第十一章 婠娘之死
「呵呵,趙宗,今日之辱,來日定當千百倍的奉還,你可要小心,不要落我手上了。」贏政冷冷看了趙宗一眼,突然笑了起來,他這會兒已經到了這樣地步,已經跟趙宗撕破了臉,也不用再隱忍什麼,看趙宗聽了自己這話,氣得臉色猙獰,卻因為這林卿而敢怒不敢言的模樣,他突然陰陰的笑了起來。
林卿看了他一眼,沒說什麼,雖然說他欠趙宗一個人情,不過他的身份地位與趙宗不同,就算贏政侮辱趙宗幾句,在他看來,也不是什麼大不了的事情,因此只是淡淡笑了笑,沖趙宗擺了擺手,就要告辭。
正在此時,外間突然間傳來一陣騷動之聲,贏政隱隱聽到一個女聲凄厲的尖叫,沒過多少時間,越離越近,已經聽得清那女人高哭聲:
「大郎,您不能將政郎君送人啊,他可是您的族弟……」贏政臉色一變,聽出來這正是婠娘的哭聲。

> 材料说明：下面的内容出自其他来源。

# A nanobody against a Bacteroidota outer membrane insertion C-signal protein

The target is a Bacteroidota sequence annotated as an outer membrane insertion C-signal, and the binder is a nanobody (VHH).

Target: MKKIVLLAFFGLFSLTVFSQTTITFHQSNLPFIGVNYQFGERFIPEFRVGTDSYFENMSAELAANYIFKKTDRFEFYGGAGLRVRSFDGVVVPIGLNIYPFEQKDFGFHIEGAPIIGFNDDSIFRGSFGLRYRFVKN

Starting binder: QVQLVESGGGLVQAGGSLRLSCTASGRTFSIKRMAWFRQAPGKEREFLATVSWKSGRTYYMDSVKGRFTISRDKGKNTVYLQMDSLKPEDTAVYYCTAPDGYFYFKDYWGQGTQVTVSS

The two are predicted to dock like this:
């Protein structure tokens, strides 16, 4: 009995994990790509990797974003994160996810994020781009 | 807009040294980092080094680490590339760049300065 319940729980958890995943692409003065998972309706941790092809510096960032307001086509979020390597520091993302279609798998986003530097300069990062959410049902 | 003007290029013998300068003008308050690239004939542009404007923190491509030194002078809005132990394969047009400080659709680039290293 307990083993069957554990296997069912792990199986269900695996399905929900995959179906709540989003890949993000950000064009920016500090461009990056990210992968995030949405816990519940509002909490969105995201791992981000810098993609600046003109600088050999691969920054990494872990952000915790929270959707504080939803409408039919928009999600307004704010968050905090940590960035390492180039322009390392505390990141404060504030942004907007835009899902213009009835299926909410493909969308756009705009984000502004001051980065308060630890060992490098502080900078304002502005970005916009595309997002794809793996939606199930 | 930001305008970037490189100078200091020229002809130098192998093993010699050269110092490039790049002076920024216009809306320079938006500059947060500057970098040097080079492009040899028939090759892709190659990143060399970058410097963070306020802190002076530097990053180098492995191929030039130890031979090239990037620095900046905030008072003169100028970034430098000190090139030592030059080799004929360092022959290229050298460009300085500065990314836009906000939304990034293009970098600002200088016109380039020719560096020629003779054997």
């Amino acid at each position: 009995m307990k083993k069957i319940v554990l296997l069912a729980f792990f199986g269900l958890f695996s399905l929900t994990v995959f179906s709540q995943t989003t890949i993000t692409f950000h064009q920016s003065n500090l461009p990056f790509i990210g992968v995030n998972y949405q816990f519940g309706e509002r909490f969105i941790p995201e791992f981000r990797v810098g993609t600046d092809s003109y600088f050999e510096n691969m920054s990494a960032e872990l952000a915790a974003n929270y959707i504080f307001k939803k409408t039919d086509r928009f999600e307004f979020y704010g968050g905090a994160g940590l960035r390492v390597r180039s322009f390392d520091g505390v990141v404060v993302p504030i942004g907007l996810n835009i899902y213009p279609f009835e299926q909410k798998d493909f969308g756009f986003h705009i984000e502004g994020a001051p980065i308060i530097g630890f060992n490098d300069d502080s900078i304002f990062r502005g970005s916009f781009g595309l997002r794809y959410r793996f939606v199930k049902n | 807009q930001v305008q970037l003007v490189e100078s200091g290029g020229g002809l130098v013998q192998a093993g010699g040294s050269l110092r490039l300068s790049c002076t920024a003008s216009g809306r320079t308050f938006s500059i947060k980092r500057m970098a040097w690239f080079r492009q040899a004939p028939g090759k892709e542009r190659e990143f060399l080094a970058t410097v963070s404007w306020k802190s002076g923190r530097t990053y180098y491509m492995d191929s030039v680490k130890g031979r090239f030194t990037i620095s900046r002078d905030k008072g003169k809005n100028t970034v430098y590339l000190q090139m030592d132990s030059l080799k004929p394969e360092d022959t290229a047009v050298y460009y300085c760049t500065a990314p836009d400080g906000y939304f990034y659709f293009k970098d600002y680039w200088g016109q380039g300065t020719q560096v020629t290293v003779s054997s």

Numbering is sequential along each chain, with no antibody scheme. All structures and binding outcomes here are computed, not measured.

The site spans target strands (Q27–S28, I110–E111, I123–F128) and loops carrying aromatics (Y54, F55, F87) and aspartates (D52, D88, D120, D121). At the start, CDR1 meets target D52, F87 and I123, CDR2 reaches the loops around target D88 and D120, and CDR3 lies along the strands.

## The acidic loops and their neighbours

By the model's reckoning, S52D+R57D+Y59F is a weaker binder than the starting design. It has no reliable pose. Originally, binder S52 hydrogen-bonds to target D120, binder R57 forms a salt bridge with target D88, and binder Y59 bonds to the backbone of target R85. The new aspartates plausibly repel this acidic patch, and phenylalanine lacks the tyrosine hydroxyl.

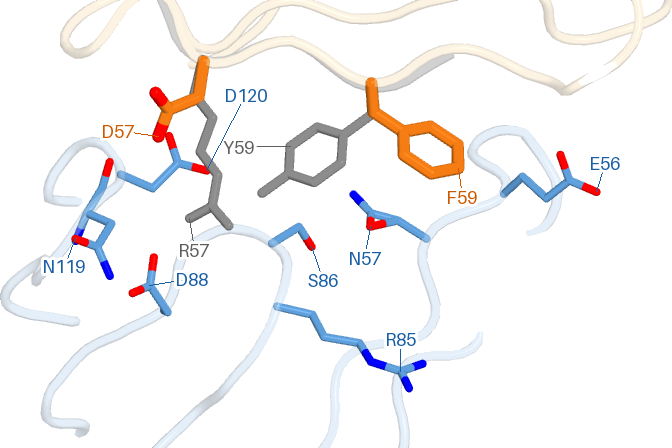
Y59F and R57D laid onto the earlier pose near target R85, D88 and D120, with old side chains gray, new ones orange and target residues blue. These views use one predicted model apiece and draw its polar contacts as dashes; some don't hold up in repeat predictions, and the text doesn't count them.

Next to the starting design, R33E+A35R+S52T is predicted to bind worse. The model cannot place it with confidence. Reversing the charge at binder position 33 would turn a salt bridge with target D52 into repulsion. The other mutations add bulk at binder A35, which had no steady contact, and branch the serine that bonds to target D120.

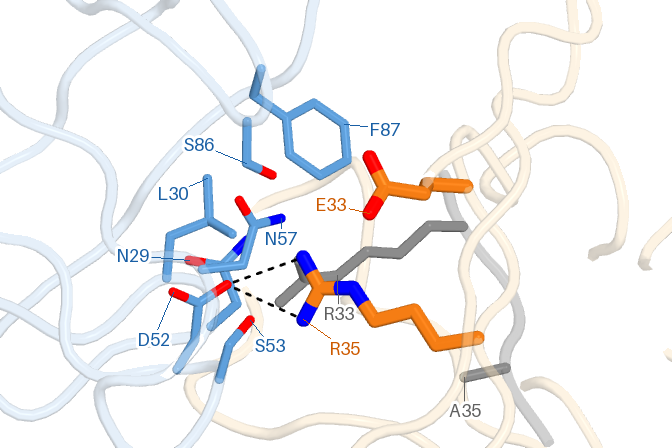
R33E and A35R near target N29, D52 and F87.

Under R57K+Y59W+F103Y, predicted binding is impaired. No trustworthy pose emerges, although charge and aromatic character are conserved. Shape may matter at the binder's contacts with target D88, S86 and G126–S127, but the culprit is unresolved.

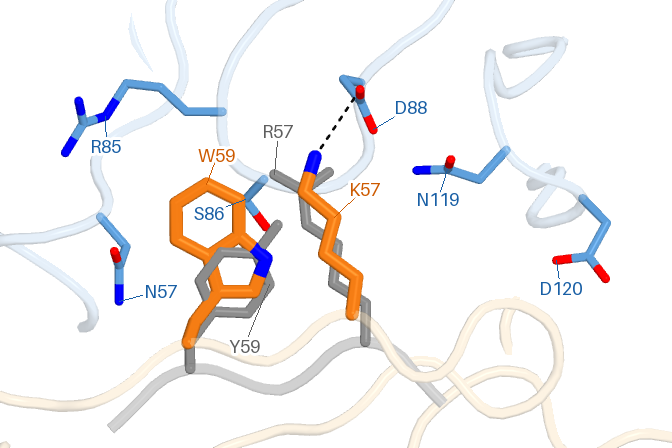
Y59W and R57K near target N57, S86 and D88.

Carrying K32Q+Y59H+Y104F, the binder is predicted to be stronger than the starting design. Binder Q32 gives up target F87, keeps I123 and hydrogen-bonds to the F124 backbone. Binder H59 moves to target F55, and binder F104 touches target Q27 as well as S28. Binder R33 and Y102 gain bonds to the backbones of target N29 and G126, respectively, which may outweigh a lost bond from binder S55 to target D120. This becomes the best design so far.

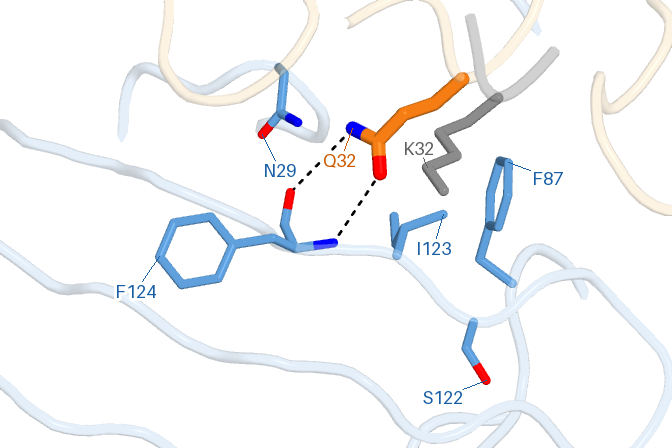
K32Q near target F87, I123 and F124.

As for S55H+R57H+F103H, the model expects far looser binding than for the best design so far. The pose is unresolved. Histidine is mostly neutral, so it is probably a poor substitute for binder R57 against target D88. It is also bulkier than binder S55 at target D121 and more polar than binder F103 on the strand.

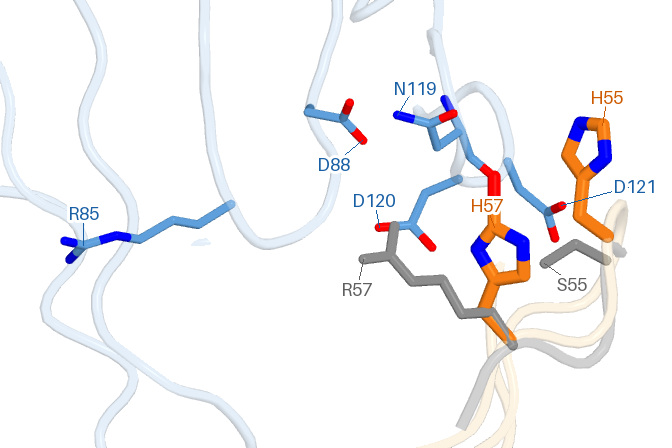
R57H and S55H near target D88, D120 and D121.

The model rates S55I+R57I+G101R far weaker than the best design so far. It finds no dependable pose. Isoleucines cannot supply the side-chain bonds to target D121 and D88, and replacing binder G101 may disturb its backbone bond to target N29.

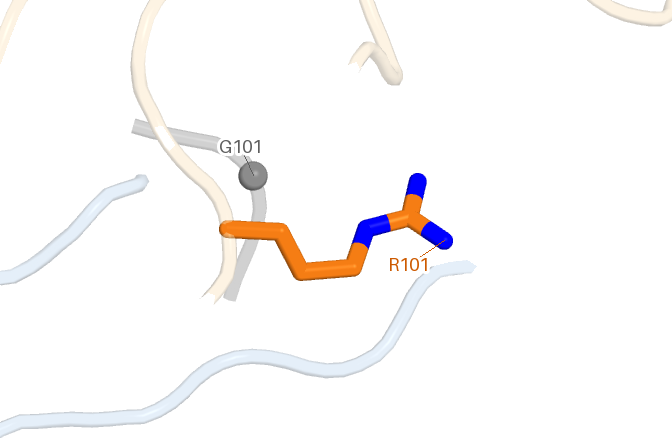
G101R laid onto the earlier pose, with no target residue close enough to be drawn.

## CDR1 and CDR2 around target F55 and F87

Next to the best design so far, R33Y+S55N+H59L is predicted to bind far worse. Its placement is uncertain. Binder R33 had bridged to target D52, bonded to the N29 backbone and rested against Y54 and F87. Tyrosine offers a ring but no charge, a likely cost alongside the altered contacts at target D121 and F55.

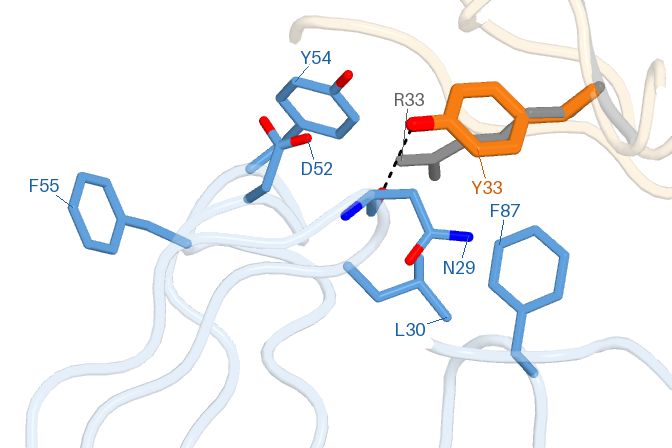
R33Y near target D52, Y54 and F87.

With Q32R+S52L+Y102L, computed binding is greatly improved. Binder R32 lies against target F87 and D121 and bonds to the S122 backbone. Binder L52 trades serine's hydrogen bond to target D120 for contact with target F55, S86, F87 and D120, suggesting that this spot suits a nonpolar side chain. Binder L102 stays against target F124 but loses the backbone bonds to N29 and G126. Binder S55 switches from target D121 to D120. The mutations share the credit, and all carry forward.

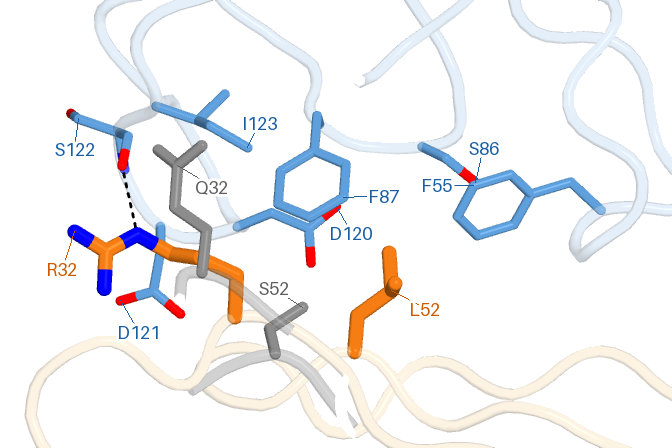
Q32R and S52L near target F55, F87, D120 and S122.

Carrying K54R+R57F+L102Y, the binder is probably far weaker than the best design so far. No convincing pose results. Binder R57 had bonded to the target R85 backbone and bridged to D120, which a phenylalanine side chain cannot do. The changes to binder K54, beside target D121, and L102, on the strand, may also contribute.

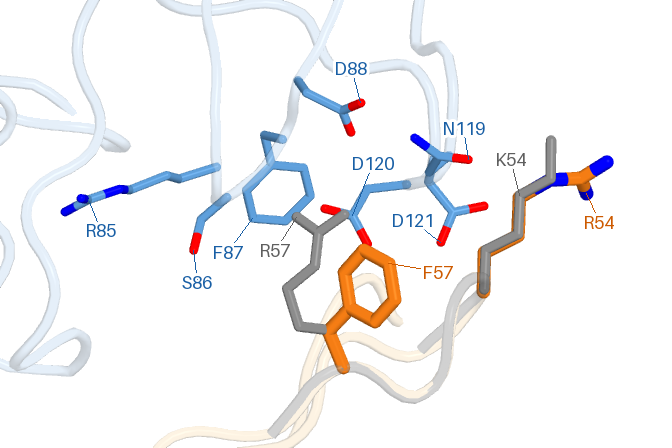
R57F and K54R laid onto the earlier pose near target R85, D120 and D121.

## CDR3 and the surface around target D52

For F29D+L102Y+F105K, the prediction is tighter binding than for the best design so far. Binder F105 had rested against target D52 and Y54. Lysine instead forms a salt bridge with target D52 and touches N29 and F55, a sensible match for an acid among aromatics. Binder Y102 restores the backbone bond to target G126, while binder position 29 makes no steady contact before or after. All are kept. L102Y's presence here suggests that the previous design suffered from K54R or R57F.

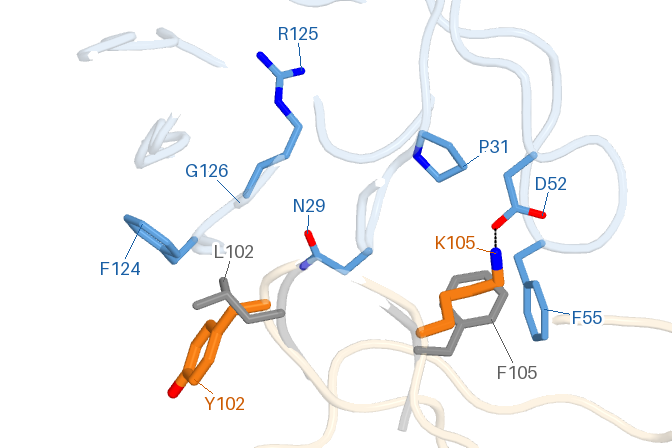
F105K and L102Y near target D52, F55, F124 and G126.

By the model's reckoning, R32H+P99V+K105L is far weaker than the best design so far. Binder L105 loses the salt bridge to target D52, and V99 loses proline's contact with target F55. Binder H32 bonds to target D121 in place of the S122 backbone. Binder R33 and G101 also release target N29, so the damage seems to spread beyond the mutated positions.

趙宗臉色當下變得十分難看,他剛剛被贏政一句話,惹得火氣沒處發,這會兒聽到婠娘的哭喊聲,當下大怒,想到這女人好像是時常守在趙政身邊的,眼珠一轉,計上心來,他有心想要在贏政面前給他顏色看,故意高喝道:
「將這婦人帶上來!」
他一邊說完,一邊看著林卿歉疚的笑:「都怪宗治家不嚴,出了這樣的刁奴,惹得您不快,請稍候片刻,宗自當將這刁奴嚴懲!」
林卿看了贏政一眼,知道趙宗心思,突然間咧嘴笑了笑,擺擺手:「請便就是。」
趙宗才送了一個少年給他,於情於理,這樣的理由他都不會拒絕,更何況不過是一個奴僕,打殺也就是了,反正耽擱不了多長時間。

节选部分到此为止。